(Records from a data source)
::::::

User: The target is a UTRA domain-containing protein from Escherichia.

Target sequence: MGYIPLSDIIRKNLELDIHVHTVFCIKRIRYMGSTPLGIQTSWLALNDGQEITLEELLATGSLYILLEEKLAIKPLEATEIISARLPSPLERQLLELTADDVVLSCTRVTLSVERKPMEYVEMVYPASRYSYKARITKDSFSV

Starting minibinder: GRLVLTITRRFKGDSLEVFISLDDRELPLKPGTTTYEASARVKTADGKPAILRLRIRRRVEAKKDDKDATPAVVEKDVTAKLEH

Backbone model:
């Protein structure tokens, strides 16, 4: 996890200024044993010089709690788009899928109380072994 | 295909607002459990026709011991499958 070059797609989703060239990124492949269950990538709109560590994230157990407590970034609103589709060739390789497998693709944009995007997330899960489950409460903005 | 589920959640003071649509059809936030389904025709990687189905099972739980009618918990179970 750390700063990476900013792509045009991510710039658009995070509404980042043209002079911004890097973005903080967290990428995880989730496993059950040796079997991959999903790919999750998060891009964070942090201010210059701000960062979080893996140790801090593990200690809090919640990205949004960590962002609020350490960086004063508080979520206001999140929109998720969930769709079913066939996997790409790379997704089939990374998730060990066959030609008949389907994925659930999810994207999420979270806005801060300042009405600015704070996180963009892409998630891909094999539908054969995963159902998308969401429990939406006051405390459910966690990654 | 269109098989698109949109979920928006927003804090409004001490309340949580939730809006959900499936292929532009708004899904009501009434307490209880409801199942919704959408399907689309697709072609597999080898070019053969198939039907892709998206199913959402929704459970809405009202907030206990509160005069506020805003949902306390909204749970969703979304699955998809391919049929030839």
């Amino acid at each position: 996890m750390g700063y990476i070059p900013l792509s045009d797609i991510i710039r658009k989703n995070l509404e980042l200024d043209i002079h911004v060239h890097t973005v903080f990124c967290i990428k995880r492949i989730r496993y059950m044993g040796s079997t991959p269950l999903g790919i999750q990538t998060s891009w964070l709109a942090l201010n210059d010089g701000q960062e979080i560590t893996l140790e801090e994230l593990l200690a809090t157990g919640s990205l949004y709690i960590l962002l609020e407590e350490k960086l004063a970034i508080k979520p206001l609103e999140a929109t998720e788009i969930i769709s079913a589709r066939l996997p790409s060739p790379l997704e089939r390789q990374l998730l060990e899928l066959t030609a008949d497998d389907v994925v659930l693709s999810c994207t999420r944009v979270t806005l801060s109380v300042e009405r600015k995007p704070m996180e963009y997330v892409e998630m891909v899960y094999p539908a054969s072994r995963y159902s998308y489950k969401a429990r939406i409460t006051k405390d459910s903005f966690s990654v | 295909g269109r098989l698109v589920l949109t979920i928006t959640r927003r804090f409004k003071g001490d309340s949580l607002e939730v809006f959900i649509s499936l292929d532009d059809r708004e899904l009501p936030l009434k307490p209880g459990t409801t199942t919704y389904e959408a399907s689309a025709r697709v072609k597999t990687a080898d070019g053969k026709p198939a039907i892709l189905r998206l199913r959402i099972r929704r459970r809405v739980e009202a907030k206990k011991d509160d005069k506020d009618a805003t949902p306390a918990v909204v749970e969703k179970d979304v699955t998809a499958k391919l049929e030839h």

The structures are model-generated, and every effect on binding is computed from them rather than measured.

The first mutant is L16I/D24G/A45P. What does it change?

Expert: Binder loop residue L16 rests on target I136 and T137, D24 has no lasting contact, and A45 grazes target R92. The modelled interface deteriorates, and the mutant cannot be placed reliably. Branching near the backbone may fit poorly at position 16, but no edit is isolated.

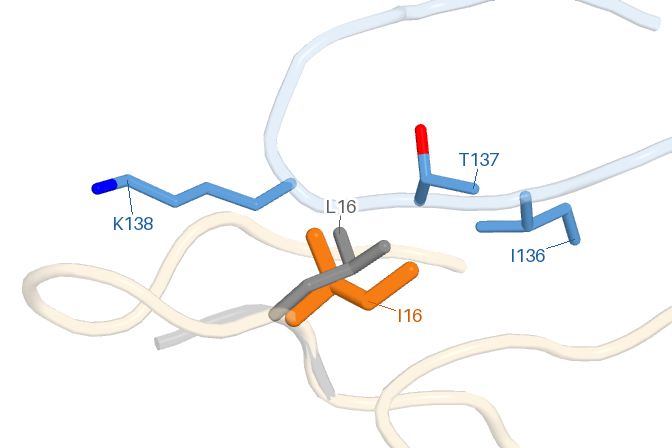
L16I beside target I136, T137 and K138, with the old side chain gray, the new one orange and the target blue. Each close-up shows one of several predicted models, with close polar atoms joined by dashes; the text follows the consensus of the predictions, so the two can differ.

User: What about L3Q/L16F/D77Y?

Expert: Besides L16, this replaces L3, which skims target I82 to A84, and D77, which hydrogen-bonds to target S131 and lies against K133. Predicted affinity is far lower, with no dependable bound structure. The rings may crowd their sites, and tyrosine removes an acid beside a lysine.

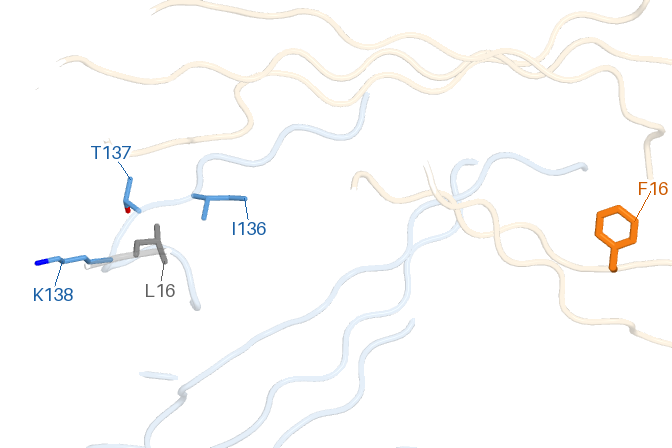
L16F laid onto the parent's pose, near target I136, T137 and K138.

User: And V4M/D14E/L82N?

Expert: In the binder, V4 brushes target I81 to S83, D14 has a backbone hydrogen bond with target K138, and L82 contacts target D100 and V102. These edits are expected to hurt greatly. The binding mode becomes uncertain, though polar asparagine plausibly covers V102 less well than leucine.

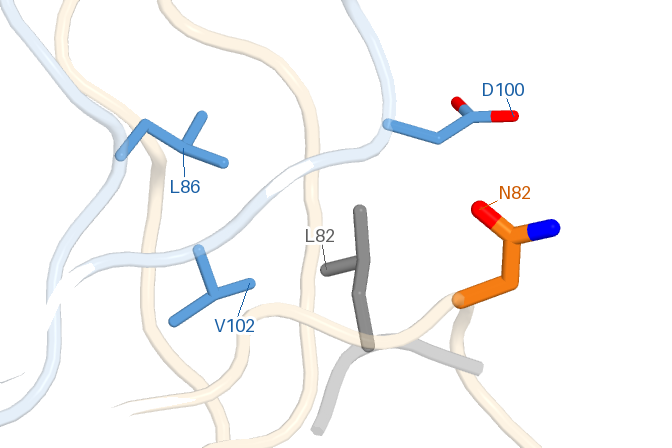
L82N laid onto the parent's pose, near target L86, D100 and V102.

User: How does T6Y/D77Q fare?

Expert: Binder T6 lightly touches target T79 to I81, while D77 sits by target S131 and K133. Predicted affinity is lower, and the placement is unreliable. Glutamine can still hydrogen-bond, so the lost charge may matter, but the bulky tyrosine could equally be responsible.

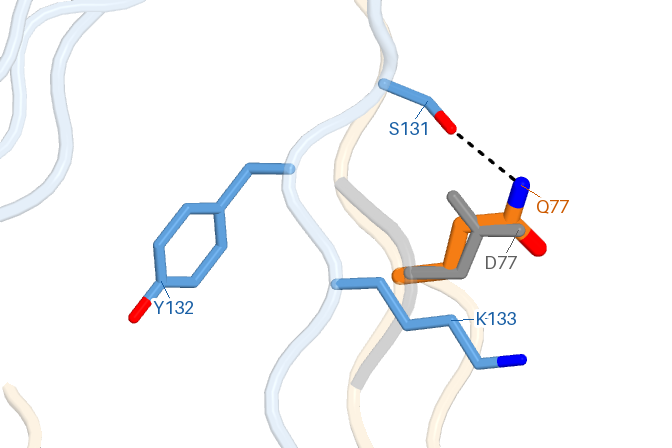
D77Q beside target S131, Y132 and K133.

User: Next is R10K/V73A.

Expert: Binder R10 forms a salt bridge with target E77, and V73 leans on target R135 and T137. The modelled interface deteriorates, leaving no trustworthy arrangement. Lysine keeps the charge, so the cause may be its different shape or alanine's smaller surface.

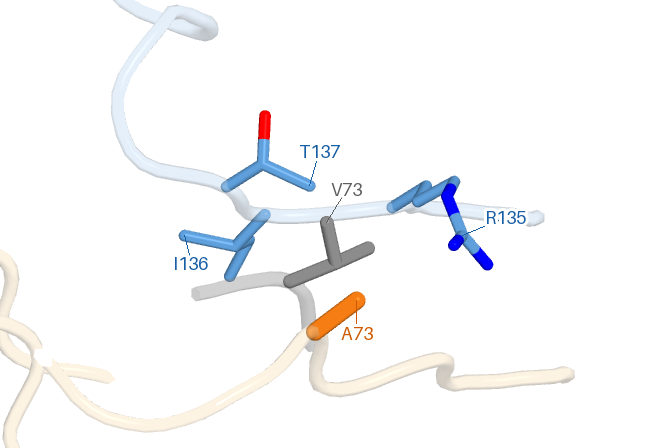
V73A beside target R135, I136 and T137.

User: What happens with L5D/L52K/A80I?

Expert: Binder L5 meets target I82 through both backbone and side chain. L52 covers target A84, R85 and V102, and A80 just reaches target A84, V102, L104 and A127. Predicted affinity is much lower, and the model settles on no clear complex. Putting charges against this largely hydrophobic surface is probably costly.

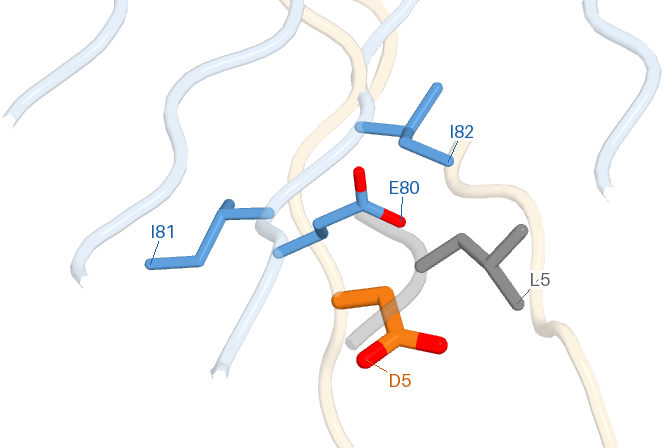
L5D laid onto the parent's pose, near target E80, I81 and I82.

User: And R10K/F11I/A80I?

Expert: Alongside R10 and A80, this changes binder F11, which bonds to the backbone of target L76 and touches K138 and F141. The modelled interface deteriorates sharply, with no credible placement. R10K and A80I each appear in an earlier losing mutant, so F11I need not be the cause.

::::::

[WHAT YOU NEED TO DO]: Would you copy out, exactly and with no pictures, only the lines above from the one that contains "Expert: Binder R10" through the one that contains "User: And R10K/F11I/A80I?"?

[ANSWER TO THIS EXERCISE]:
Expert: Binder R10 forms a salt bridge with target E77, and V73 leans on target R135 and T137. The modelled interface deteriorates, leaving no trustworthy arrangement. Lysine keeps the charge, so the cause may be its different shape or alanine's smaller surface.

V73A beside target R135, I136 and T137.

User: What happens with L5D/L52K/A80I?

Expert: Binder L5 meets target I82 through both backbone and side chain. L52 covers target A84, R85 and V102, and A80 just reaches target A84, V102, L104 and A127. Predicted affinity is much lower, and the model settles on no clear complex. Putting charges against this largely hydrophobic surface is probably costly.

L5D laid onto the parent's pose, near target E80, I81 and I82.

User: And R10K/F11I/A80I?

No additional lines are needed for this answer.